Real diagnosis in general practice
August 11, 2008 6:41 PM
Subscribe
US doctor question: do general practitioners practice real diagnosis anymore? Every doctor my wife and I have gone to in the past ten years has turned out to be incompetent or disinterested in doing more than the bare minimum.
My son has a fever and some other symptoms, and my wife and I were talking about finding a pediatrician. This led to a discussion about whether it's even worth bothering. We both remember that back in the 1970s, doctors (GPs) here in the US seemed to make serious efforts to diagnose colds, flus, and illnesses. My wife recalls it was normal for them to take throat cultures, do bloodwork to check white blood cell counts, temperature, and so forth. She remembers that sometimes the doctor would decide on a diagnosis after the visit (I would assume to go look in a book and research the symptoms). I recall similar experiences.
Fast forward to the late 1990s and 2000s.... when my wife or I have gone in for minor ailments, we've both had the experience of doctors shotgunning our diagnosis: i.e., half-attentively listen to our problems, do a cursory check of the lungs and ears, not do any more physical checks, then just say that some sort of virus is going around. Typically the doctor would then scratch up some Rx's for something like doxycycline, nasonex, and promethazine and bid us adieu. I'm not talking about one doctor... this is the typical sequence with seven doctors we've had in three different places we've lived in TX and OK.
Does our experience agree with anyone else's? Is our memory flawed or has there been some change in recent decades about how GPs approach diagnosis? Is it possible that new doctors are less technically informed than "old school" doctors used to be?
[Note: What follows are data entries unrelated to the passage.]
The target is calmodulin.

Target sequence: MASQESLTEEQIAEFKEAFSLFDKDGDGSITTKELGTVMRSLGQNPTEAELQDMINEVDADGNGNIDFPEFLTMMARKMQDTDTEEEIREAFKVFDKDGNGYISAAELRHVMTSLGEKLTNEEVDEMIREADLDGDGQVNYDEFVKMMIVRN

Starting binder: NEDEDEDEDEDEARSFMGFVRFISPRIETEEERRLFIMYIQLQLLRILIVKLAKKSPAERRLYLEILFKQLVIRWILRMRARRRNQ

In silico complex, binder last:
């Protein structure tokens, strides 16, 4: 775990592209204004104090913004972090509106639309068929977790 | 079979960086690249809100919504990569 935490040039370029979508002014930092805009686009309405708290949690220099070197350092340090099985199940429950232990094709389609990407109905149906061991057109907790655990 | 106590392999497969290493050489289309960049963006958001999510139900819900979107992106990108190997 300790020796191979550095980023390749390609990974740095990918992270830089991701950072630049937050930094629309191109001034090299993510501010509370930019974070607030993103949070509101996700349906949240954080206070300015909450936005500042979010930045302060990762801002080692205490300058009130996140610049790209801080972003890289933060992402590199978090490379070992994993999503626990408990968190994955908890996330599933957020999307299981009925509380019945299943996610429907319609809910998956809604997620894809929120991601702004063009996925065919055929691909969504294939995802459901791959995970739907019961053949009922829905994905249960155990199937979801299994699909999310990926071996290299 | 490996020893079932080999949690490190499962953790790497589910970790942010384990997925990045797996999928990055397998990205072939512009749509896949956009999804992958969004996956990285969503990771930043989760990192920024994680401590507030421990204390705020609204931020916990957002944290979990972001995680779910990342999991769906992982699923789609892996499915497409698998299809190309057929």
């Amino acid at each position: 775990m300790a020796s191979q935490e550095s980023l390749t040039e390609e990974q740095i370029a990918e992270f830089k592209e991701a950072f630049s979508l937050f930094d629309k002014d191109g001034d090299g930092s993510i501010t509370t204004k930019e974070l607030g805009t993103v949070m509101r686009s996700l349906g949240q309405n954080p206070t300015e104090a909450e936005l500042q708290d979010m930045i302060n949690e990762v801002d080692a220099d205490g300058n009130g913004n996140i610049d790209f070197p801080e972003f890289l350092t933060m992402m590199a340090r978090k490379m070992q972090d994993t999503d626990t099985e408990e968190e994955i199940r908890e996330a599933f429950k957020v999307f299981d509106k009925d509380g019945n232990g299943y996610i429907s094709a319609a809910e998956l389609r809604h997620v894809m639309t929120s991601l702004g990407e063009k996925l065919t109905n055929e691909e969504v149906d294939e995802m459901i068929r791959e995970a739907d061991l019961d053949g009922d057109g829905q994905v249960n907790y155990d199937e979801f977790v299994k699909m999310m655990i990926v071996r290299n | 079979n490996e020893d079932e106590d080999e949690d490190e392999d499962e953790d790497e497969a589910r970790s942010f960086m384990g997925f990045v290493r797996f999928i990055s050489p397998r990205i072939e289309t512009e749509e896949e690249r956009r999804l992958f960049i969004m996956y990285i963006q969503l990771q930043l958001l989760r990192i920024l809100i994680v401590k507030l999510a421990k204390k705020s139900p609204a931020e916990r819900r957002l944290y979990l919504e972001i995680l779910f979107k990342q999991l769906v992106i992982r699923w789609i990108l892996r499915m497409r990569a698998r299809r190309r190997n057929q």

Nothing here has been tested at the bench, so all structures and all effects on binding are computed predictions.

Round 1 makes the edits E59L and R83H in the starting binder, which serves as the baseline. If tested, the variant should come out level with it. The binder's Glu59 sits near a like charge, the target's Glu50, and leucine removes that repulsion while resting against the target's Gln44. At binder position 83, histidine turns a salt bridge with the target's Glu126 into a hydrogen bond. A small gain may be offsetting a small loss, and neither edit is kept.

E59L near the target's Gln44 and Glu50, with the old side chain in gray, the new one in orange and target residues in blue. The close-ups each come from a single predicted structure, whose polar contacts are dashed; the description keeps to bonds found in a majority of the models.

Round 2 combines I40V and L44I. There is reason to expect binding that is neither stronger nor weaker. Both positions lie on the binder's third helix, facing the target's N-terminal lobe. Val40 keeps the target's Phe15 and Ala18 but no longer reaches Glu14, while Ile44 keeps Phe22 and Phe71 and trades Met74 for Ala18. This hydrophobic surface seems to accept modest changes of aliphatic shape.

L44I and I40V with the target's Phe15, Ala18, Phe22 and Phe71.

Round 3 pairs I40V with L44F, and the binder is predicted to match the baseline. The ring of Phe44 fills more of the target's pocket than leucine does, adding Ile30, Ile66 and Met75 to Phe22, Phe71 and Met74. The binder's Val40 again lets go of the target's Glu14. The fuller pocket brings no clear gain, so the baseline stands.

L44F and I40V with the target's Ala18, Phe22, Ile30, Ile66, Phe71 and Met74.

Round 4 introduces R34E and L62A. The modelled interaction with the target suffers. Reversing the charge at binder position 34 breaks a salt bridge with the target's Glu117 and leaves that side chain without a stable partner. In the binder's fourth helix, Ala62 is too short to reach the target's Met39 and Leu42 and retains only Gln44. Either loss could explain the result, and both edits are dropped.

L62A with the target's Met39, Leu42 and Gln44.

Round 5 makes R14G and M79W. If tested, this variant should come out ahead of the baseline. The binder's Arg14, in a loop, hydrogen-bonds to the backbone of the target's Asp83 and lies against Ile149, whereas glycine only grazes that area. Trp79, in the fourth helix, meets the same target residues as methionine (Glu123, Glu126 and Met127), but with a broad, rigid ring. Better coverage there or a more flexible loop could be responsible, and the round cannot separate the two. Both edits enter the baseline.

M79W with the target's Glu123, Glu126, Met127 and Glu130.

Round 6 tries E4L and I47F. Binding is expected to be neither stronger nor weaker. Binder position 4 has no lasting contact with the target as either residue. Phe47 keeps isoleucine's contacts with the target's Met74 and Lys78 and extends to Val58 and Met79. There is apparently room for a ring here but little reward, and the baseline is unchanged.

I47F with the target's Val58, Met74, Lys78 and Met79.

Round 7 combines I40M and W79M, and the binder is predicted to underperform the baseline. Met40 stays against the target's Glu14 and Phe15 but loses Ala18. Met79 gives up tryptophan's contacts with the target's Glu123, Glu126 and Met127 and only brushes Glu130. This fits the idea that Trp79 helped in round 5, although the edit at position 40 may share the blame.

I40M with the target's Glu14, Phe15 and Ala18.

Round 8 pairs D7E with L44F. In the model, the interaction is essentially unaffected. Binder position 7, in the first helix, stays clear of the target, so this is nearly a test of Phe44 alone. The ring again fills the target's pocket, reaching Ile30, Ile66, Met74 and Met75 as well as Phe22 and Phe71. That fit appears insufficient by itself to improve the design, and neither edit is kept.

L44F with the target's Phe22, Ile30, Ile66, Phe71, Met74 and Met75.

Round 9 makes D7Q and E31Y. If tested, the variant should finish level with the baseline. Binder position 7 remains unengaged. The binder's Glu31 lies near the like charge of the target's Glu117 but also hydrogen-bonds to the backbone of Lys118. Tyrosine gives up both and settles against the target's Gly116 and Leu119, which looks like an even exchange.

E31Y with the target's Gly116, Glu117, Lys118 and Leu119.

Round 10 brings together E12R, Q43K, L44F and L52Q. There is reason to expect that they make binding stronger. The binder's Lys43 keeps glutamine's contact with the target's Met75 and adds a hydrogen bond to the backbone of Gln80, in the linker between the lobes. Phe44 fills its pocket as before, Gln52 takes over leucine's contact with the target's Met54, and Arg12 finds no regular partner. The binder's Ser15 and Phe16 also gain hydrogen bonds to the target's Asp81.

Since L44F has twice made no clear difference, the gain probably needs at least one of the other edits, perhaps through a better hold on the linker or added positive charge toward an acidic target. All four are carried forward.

Are we supposed to actually ask for a detailed examination (is there some code word)? Is there a trick to increase our odds at finding a doctor willing to check things out completely, for example using a DO instead of an MD or avoiding a multi-doctor practice? Many will say "word of mouth" but I don't trust it since by the reviews I've seen on Google Maps and ratemd.com, people seem to put emphasis on doctor cheeriness, wait time, and submissiveness about wanted prescriptions.
So as things stand now, we want to bring our kid in but we're hesitant about the idea of getting nothing but 5 minutes of time, an antibiotic, and whatever the pharma rep is pushing.
Somehow I suspect that basically I'm asking about shopping for a doctor. I know. But it's hard to call it shopping when I haven't been able to find a good one, ever, and I suspect there is a systemic problem. Maybe my expectations are too high. Please enlighten me.